Alternative punishment is the vogue reform label for such plans. In the past few years they have been experimentally launched in many states, among them Oregon, Kansas, Oklahoma and Minnesota. The idea is to penalize offenders by compelling them to make restitution to their victims and the community that they have offended. Mississippi, for example, has set up four restitution centers into which thieves have been released from prisons. They pay the state a nominal $5 a day for room and board while they work to pay back the people they stole from. Success? Says State Corrections Commissioner John Watkins: "We hope ultimately that almost all property offenders will start off at these institutions."

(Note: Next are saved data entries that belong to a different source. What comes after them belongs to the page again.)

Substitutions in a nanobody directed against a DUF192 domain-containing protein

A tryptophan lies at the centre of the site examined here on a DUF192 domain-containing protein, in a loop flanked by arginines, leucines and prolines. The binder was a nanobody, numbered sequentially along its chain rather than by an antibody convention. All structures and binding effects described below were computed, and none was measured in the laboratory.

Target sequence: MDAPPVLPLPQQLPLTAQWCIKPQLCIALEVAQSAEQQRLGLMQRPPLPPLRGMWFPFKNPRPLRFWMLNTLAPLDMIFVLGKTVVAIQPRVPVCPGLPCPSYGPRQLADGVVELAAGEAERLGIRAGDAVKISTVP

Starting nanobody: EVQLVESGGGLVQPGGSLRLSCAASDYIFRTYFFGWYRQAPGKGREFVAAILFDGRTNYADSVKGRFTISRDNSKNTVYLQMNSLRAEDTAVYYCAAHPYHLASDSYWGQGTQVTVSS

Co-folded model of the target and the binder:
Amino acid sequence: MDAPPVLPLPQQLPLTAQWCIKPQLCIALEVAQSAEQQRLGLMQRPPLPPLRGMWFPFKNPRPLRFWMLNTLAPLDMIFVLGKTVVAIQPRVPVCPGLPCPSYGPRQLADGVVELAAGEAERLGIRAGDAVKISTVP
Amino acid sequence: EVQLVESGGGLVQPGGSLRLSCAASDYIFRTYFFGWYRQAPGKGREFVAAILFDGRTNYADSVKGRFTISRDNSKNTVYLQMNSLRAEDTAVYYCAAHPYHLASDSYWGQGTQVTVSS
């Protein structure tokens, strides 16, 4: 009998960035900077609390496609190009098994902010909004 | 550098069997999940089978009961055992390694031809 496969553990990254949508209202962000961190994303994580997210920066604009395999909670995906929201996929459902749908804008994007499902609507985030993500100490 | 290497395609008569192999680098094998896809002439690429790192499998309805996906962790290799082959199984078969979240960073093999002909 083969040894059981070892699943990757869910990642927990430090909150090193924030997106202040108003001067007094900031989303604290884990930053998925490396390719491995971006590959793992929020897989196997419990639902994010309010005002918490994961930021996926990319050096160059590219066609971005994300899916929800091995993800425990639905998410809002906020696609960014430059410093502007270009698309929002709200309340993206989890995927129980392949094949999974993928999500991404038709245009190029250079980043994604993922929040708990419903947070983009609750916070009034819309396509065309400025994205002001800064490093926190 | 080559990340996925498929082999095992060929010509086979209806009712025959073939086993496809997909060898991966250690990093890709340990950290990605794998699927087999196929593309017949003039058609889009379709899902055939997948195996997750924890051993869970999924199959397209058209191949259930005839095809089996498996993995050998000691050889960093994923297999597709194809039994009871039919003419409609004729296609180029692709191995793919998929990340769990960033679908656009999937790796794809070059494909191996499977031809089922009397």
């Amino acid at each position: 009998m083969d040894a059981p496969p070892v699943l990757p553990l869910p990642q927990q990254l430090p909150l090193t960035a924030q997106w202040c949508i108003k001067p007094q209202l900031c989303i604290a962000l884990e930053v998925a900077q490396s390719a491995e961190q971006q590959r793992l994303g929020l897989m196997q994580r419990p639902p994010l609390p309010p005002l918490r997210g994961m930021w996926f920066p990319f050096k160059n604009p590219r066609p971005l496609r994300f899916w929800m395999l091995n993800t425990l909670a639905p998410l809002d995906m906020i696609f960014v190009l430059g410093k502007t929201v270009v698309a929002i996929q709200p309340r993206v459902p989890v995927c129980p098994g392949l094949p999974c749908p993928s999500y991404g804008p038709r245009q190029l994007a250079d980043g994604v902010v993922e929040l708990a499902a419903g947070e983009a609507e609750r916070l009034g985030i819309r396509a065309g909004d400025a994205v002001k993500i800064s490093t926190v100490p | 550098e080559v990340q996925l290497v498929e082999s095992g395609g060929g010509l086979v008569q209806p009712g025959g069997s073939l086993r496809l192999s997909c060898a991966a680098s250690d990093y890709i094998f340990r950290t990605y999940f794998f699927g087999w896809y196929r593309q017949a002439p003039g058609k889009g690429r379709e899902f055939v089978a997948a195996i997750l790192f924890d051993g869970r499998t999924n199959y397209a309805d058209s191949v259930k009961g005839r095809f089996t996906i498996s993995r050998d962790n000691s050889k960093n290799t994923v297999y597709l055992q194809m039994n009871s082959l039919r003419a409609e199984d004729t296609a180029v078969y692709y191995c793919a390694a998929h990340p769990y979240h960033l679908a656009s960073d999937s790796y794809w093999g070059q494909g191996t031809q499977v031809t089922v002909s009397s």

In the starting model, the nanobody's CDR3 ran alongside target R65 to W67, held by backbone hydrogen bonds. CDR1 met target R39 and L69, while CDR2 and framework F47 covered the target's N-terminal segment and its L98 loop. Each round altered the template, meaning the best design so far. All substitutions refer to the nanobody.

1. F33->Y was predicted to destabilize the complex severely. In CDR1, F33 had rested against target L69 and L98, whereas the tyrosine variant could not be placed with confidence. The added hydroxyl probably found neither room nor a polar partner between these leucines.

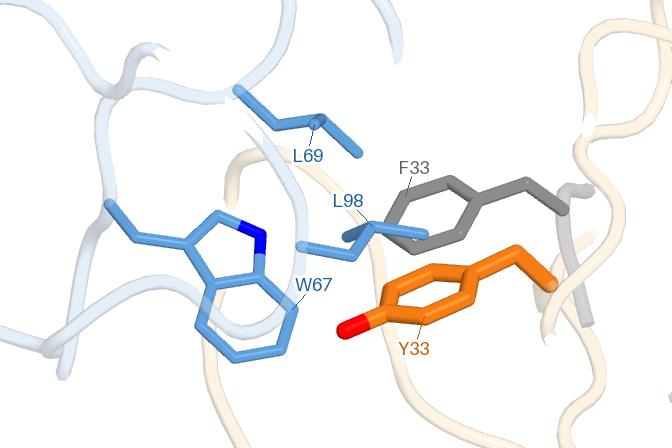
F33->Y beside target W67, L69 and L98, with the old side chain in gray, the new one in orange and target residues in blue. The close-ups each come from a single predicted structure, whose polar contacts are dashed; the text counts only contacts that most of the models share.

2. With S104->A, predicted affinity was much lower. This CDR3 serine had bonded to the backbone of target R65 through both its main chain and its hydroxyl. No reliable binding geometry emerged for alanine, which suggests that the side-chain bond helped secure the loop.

Critics of alternative punishment may imagine that it is not truly punitive. But they underrate the pain of being utterly in the power of the state and closely restricted in personal activity. Under such circumstances, there is a decisive loss of liberty. Perhaps society's main gain from alternative punishment is the elimination of the risk of nondangerous offenders being turned vicious by sheer exposure to prison life. The truth is that a great many convicts would offer no violent risk to society if they were at large. Perhaps half of all prisoners are clearly dangerous, though various experts would argue that the percentage is greater or smaller. In any case, it is plain that a significant number could be set free without endangering the public. To find other ways to punish and treat such convicts would at once ease the problem of overcrowding and alleviate a great many pernicious problems related to it.
Much more will be needed before the penal system can be called even tolerable. That day is not likely to come until the public stops thinking of prison as a symbol and begins coldly assessing what prisons can and cannot accomplish. A good deal of expert thought has already been devoted to the question. In 1973, for instance, the National Advisory Commission on Criminal Justice Standards and Goals concluded a sober review with this recommendation: "Prisons should be repudiated as useless for any purpose other than locking away persons who are too dangerous to be allowed at large in a free society."
That idea makes more sense every day. The path to its fulfillment, involving the whole justice system, would no doubt be long, halting and difficult. It might be expensive, but probably less so than building even more prisons. Still, there is no reason to suppose that it would be utterly impossible. After all, America, repelled by bodily punishments such as maiming and branding, invented the penitentiary two centuries ago as a reform. That suggests, if nothing else, that the country might be capable at long last of inventing a sensible use for the thing.